Stored records:
------------------------------
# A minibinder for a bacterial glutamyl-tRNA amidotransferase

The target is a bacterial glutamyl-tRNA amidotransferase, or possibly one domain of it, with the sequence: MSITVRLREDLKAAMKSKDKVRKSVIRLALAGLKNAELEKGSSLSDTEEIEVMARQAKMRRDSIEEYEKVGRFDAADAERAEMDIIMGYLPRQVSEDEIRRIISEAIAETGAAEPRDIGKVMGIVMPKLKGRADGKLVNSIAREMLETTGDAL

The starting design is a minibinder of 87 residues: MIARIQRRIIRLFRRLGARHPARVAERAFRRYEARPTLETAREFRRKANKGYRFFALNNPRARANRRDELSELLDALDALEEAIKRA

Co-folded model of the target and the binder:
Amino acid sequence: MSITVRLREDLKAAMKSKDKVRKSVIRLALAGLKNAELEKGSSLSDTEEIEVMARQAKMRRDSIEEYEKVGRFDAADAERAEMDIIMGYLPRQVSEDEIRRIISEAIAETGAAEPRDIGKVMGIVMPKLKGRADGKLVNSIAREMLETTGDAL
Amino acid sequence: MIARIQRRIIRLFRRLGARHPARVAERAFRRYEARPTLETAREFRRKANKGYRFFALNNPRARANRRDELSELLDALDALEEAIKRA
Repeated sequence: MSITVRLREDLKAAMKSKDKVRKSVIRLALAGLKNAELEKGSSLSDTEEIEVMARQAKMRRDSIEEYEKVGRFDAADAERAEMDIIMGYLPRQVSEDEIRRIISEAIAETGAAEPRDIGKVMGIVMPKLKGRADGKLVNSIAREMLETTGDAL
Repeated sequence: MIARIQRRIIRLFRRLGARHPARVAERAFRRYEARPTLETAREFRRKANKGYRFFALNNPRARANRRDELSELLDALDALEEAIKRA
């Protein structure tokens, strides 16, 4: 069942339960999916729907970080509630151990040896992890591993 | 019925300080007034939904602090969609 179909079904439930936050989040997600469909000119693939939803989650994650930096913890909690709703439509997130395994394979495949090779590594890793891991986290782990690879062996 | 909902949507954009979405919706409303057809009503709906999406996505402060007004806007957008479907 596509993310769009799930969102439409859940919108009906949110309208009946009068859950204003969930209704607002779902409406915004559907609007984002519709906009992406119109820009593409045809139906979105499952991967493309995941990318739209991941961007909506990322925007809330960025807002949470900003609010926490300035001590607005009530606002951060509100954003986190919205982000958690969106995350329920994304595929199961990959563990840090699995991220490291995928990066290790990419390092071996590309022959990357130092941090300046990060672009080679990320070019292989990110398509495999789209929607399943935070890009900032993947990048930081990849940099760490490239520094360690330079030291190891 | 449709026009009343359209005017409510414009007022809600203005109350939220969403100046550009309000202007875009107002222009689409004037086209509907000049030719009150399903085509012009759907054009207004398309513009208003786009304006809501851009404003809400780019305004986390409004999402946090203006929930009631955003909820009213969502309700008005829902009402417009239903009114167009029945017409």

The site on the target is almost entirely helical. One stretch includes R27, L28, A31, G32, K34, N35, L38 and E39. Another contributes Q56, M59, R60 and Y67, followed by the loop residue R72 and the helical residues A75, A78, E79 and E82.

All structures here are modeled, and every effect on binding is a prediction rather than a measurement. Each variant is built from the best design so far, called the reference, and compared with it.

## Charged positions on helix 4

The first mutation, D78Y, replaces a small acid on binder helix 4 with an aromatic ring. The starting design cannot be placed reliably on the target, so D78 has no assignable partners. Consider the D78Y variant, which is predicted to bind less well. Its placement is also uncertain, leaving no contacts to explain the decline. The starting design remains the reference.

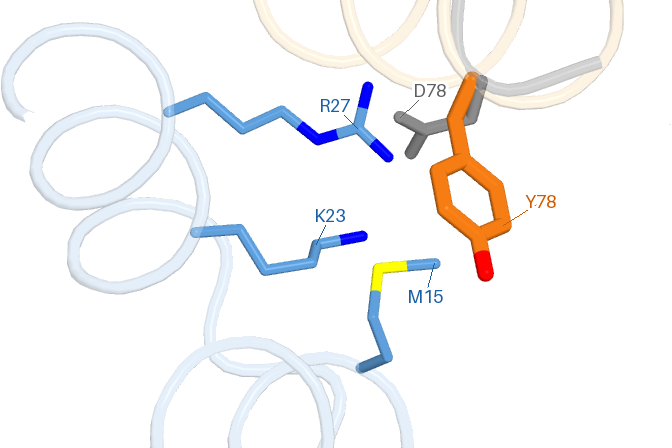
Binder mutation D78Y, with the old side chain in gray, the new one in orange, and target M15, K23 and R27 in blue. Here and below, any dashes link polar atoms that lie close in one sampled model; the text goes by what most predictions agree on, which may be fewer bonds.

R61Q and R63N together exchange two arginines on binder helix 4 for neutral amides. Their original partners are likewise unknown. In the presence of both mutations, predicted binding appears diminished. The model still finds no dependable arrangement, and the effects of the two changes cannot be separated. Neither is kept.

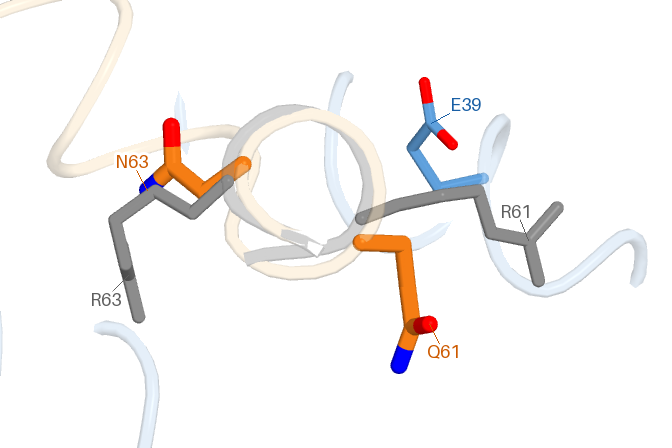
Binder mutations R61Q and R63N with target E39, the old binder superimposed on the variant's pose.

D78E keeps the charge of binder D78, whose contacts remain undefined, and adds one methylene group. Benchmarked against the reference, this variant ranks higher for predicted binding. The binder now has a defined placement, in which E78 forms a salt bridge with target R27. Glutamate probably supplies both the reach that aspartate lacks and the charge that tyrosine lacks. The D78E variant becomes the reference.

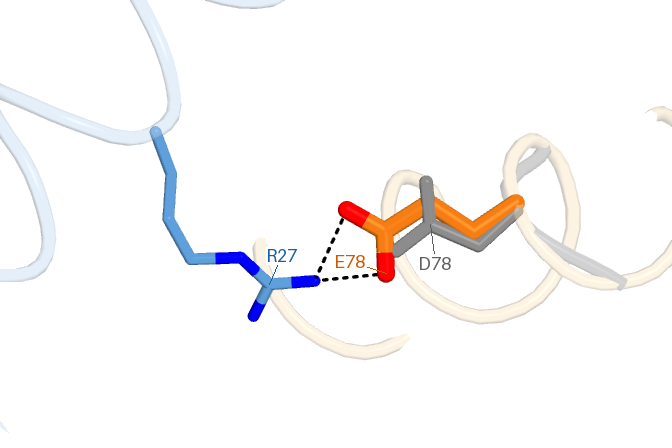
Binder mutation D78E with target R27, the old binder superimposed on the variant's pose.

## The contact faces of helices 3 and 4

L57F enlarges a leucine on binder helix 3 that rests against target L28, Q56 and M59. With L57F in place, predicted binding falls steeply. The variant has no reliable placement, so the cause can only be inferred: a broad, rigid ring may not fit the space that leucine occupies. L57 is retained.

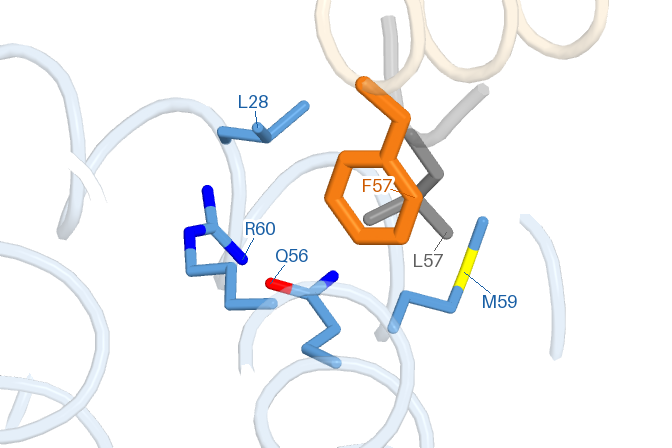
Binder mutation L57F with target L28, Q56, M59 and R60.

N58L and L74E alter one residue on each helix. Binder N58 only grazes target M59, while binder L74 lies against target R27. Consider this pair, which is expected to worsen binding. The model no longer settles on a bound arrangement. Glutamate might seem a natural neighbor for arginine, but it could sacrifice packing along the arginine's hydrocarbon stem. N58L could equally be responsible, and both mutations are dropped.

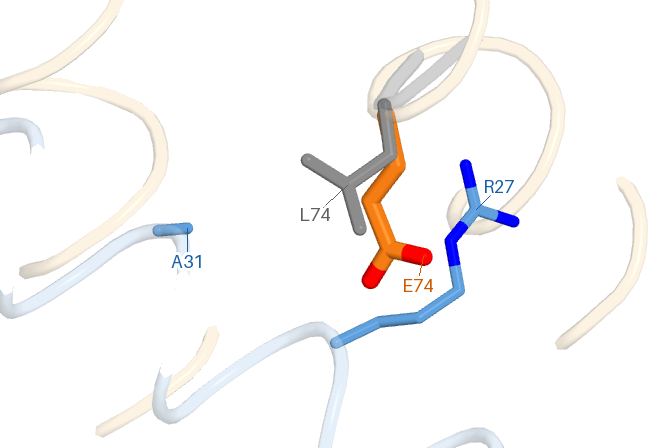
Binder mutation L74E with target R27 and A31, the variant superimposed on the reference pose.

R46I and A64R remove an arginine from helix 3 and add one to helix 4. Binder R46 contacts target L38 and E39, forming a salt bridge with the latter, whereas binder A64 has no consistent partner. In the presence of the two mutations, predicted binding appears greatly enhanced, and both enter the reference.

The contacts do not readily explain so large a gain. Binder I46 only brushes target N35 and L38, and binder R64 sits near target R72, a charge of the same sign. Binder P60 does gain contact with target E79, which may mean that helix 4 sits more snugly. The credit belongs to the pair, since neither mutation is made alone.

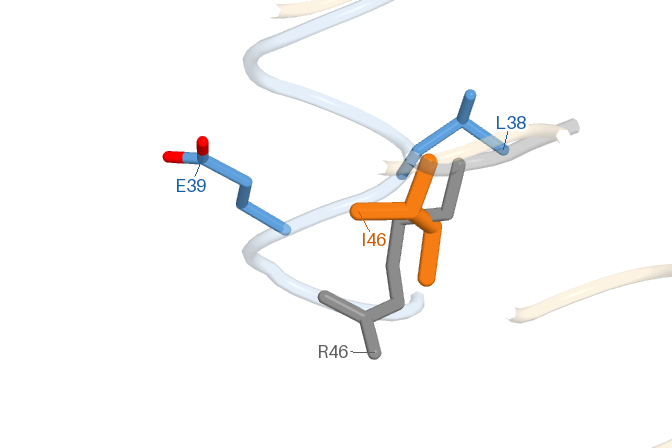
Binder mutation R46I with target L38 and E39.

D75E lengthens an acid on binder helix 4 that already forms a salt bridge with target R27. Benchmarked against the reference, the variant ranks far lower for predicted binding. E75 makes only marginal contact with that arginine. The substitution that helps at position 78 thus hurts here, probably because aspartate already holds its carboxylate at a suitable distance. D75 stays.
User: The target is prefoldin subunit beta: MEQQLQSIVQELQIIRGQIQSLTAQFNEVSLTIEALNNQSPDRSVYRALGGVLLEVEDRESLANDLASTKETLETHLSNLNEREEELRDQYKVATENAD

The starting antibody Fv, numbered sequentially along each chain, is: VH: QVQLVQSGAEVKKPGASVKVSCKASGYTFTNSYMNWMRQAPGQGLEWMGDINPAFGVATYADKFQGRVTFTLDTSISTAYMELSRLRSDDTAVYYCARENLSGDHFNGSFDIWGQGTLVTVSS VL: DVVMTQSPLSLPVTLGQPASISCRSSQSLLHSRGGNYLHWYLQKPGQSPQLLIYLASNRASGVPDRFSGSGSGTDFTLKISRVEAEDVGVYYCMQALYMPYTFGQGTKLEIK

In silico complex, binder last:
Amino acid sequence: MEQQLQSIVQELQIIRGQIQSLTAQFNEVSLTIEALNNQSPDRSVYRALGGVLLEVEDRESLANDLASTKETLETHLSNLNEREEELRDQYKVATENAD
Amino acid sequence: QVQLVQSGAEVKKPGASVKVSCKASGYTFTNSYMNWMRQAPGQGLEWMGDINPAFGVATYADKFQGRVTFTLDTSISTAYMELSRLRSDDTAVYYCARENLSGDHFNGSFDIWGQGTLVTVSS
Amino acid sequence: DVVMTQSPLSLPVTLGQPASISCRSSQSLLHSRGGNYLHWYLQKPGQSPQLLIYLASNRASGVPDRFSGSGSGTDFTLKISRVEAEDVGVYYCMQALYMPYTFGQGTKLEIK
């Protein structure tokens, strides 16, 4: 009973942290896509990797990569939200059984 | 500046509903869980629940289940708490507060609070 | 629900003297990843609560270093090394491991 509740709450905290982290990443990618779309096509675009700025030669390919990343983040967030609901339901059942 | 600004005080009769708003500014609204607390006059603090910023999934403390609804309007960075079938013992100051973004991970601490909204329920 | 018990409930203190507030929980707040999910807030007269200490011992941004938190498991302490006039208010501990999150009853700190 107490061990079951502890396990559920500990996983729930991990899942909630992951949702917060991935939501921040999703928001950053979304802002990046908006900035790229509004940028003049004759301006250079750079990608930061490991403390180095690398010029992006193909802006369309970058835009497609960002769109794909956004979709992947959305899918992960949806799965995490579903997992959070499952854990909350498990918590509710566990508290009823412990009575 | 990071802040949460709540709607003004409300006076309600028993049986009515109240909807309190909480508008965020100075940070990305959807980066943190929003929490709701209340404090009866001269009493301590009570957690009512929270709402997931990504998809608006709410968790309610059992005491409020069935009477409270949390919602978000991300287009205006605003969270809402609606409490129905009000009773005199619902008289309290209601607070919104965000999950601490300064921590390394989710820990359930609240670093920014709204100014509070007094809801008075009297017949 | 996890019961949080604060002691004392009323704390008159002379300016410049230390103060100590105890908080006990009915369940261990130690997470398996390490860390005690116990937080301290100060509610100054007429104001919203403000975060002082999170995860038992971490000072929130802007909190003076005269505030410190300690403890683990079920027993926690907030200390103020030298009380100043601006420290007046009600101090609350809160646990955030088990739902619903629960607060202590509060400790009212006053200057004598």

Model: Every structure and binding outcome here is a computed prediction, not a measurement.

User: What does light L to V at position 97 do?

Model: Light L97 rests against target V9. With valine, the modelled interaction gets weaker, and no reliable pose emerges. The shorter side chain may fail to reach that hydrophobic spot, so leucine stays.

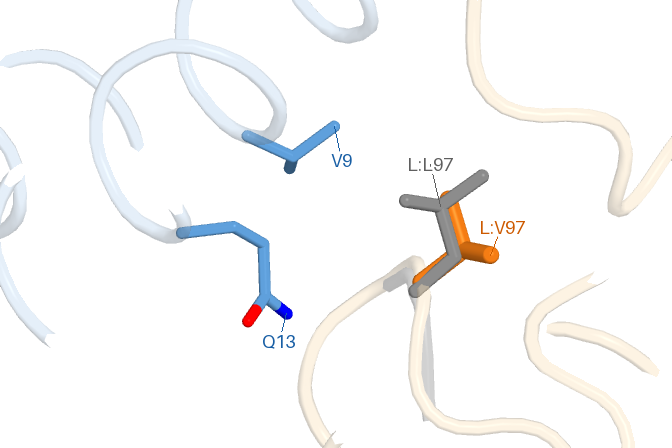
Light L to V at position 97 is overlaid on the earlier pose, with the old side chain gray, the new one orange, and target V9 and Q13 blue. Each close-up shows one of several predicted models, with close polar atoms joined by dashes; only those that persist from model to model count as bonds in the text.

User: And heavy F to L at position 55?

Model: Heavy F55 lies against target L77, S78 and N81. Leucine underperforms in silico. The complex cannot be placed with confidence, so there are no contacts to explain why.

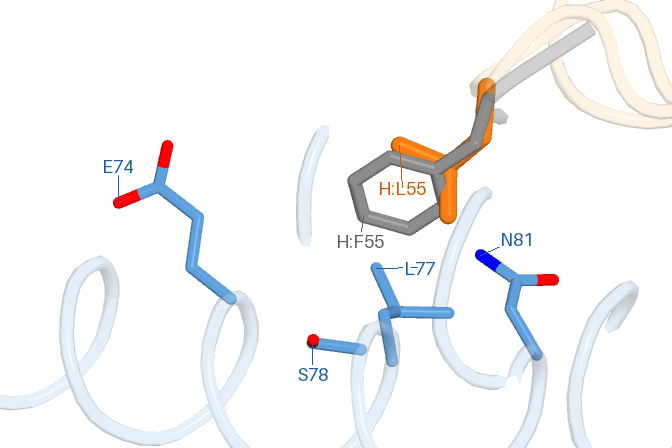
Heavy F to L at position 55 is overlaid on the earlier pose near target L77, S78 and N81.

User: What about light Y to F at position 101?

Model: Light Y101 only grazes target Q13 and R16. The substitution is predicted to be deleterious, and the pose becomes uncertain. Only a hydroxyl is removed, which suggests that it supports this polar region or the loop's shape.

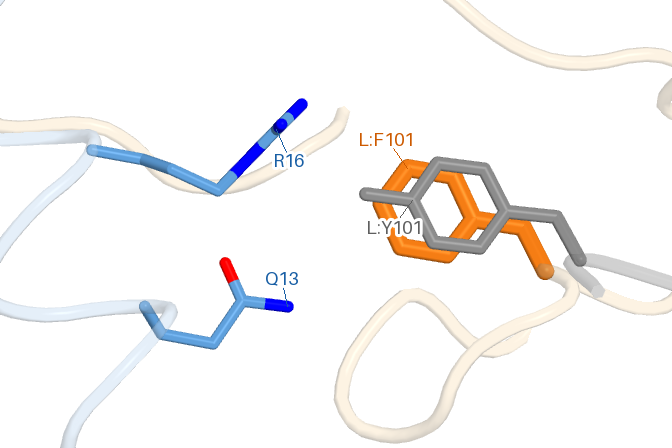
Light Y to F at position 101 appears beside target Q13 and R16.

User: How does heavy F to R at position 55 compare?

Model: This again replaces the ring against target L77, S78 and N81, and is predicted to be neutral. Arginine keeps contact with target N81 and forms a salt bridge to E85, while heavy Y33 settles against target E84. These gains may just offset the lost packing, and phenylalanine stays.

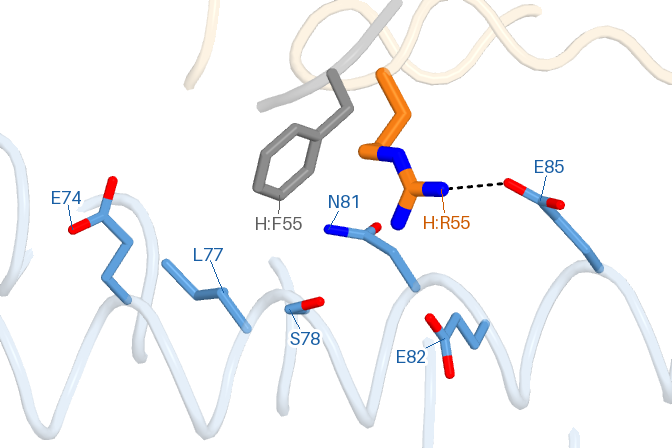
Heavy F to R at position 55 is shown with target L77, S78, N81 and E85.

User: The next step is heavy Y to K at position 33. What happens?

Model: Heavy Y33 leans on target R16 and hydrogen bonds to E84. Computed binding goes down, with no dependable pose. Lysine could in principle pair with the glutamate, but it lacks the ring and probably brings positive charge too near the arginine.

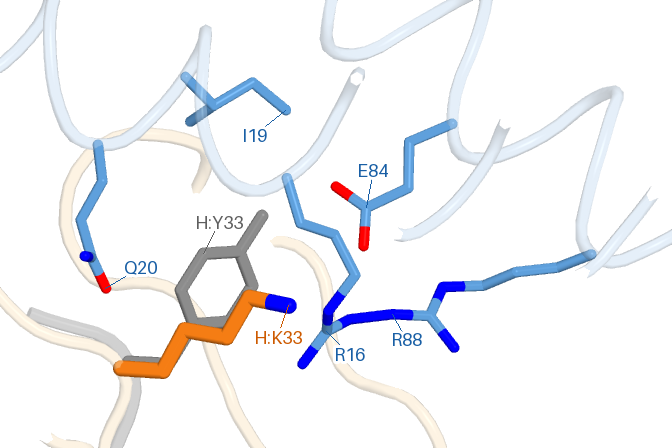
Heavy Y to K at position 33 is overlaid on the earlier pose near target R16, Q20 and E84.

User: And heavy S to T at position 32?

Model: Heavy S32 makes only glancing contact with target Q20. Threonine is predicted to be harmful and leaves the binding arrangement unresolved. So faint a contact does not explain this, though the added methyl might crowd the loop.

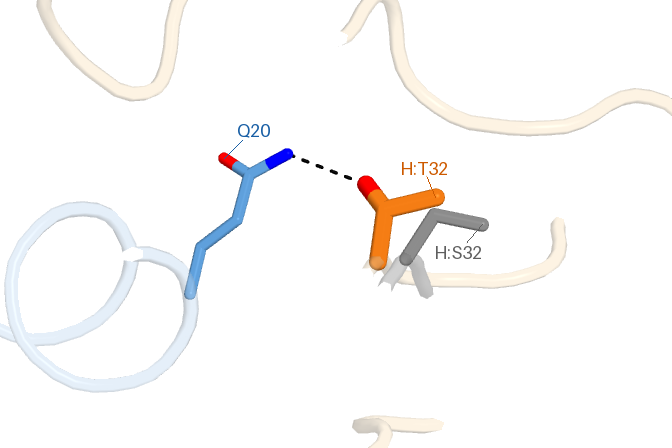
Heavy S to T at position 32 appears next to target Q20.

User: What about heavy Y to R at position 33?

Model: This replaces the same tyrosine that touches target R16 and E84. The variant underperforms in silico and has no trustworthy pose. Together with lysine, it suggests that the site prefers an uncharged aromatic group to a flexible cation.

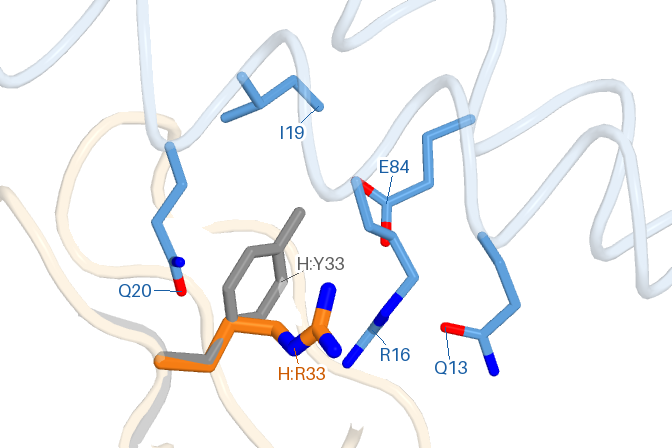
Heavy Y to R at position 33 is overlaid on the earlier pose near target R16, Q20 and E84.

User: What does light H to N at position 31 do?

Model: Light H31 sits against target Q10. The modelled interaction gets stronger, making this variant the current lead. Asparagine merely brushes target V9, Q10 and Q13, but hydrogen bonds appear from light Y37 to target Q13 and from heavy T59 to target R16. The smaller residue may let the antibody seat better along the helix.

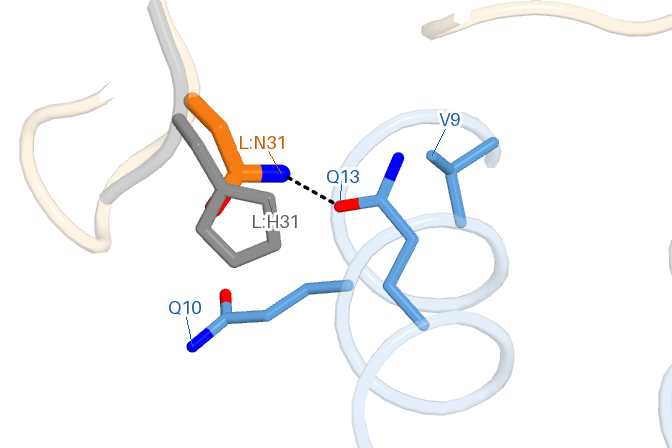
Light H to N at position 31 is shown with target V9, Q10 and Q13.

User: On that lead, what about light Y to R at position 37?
------------------------------
→ **Exercise description**
Please copy the data above word for word, but only from the line that contains "Heavy Y to K at position 33 is" through the final line, both included, and without the pictures.

→ **Completed task**
Heavy Y to K at position 33 is overlaid on the earlier pose near target R16, Q20 and E84.

User: And heavy S to T at position 32?

Model: Heavy S32 makes only glancing contact with target Q20. Threonine is predicted to be harmful and leaves the binding arrangement unresolved. So faint a contact does not explain this, though the added methyl might crowd the loop.

Heavy S to T at position 32 appears next to target Q20.

User: What about heavy Y to R at position 33?

Model: This replaces the same tyrosine that touches target R16 and E84. The variant underperforms in silico and has no trustworthy pose. Together with lysine, it suggests that the site prefers an uncharged aromatic group to a flexible cation.

Heavy Y to R at position 33 is overlaid on the earlier pose near target R16, Q20 and E84.

User: What does light H to N at position 31 do?

Model: Light H31 sits against target Q10. The modelled interaction gets stronger, making this variant the current lead. Asparagine merely brushes target V9, Q10 and Q13, but hydrogen bonds appear from light Y37 to target Q13 and from heavy T59 to target R16. The smaller residue may let the antibody seat better along the helix.

Light H to N at position 31 is shown with target V9, Q10 and Q13.

User: On that lead, what about light Y to R at position 37?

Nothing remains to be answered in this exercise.